Brief -> Present each line of the entries below that holds the word "MVKNYKFDYHHEVDSLFLYKKNGKSKGSVELGDLVFDFDYRLNLVGMQILNASSFIEEVSGEADVKELLKNLKKCEVKQTTNKNLMIIHITLTGIKKVQIPLTLPNIKYKSPSLAYA".

━━ Extracted entries ━━

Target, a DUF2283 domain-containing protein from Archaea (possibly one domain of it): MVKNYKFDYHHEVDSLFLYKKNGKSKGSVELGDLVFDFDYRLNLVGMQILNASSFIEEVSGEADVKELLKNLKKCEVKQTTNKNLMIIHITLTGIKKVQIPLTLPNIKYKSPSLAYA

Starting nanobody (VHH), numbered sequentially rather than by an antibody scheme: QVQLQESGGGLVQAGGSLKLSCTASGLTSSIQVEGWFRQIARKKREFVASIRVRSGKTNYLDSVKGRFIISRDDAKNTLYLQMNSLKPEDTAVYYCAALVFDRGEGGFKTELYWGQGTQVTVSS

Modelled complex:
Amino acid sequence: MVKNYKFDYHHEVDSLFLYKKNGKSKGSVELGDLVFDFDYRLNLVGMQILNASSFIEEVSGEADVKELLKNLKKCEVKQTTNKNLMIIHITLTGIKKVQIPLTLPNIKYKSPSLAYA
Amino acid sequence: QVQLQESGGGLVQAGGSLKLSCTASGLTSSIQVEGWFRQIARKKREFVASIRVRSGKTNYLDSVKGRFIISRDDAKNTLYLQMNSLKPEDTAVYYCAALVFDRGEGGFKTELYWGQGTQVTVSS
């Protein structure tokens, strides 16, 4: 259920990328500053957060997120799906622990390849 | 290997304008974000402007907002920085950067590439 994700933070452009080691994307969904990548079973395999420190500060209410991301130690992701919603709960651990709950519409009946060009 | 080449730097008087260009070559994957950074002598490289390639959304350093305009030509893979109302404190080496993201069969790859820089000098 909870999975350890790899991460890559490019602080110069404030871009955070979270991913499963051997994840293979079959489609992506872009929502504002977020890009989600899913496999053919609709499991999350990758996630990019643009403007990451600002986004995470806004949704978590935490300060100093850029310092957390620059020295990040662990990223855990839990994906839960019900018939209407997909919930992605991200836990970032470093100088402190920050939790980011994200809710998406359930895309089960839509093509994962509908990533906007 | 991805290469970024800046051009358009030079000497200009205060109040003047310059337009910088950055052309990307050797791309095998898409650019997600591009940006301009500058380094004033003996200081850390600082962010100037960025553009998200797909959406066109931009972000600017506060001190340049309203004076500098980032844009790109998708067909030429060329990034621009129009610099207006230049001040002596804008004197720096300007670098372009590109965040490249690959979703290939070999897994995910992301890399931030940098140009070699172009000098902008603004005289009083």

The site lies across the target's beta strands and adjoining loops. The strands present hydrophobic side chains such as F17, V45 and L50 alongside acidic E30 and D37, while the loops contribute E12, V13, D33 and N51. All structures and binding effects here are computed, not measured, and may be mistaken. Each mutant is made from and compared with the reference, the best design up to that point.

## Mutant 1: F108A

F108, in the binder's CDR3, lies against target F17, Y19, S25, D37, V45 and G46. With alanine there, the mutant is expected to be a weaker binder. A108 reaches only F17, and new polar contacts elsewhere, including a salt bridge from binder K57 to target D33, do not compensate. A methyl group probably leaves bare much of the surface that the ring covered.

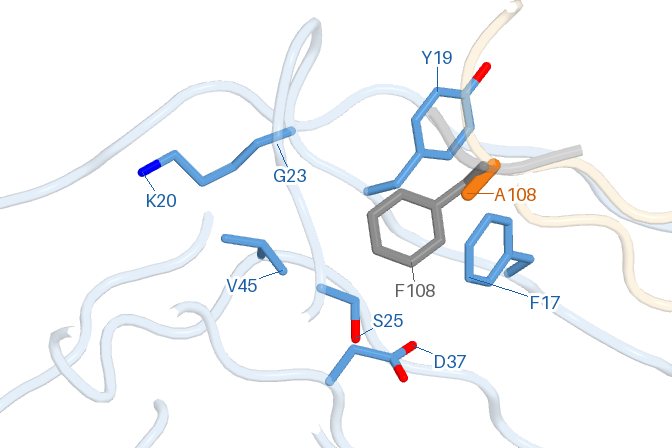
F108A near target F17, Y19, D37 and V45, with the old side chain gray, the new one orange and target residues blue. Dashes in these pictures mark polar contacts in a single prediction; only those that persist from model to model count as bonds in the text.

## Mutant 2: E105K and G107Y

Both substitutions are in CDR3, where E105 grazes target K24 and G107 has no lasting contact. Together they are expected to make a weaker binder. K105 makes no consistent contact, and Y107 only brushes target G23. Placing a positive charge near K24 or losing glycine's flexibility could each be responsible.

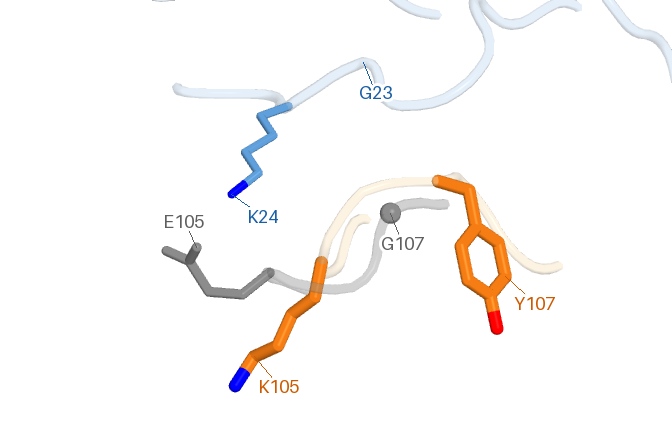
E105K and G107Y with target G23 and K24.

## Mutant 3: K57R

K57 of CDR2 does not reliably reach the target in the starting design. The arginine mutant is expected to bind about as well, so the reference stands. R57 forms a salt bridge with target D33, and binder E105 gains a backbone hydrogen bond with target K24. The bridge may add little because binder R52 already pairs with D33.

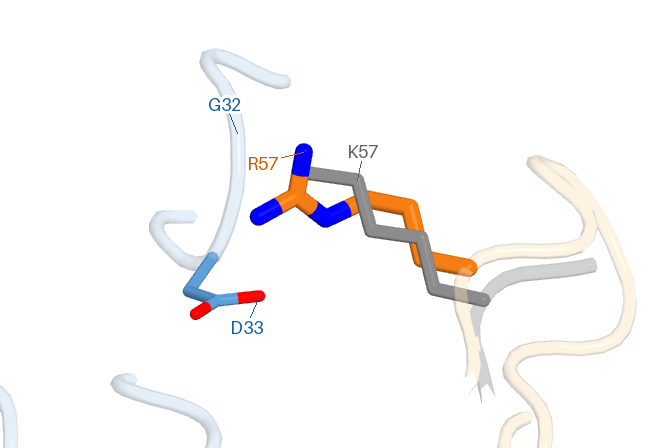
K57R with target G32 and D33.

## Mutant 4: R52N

━━━

Output of the task ->
Target, a DUF2283 domain-containing protein from Archaea (possibly one domain of it): MVKNYKFDYHHEVDSLFLYKKNGKSKGSVELGDLVFDFDYRLNLVGMQILNASSFIEEVSGEADVKELLKNLKKCEVKQTTNKNLMIIHITLTGIKKVQIPLTLPNIKYKSPSLAYA
Amino acid sequence: MVKNYKFDYHHEVDSLFLYKKNGKSKGSVELGDLVFDFDYRLNLVGMQILNASSFIEEVSGEADVKELLKNLKKCEVKQTTNKNLMIIHITLTGIKKVQIPLTLPNIKYKSPSLAYA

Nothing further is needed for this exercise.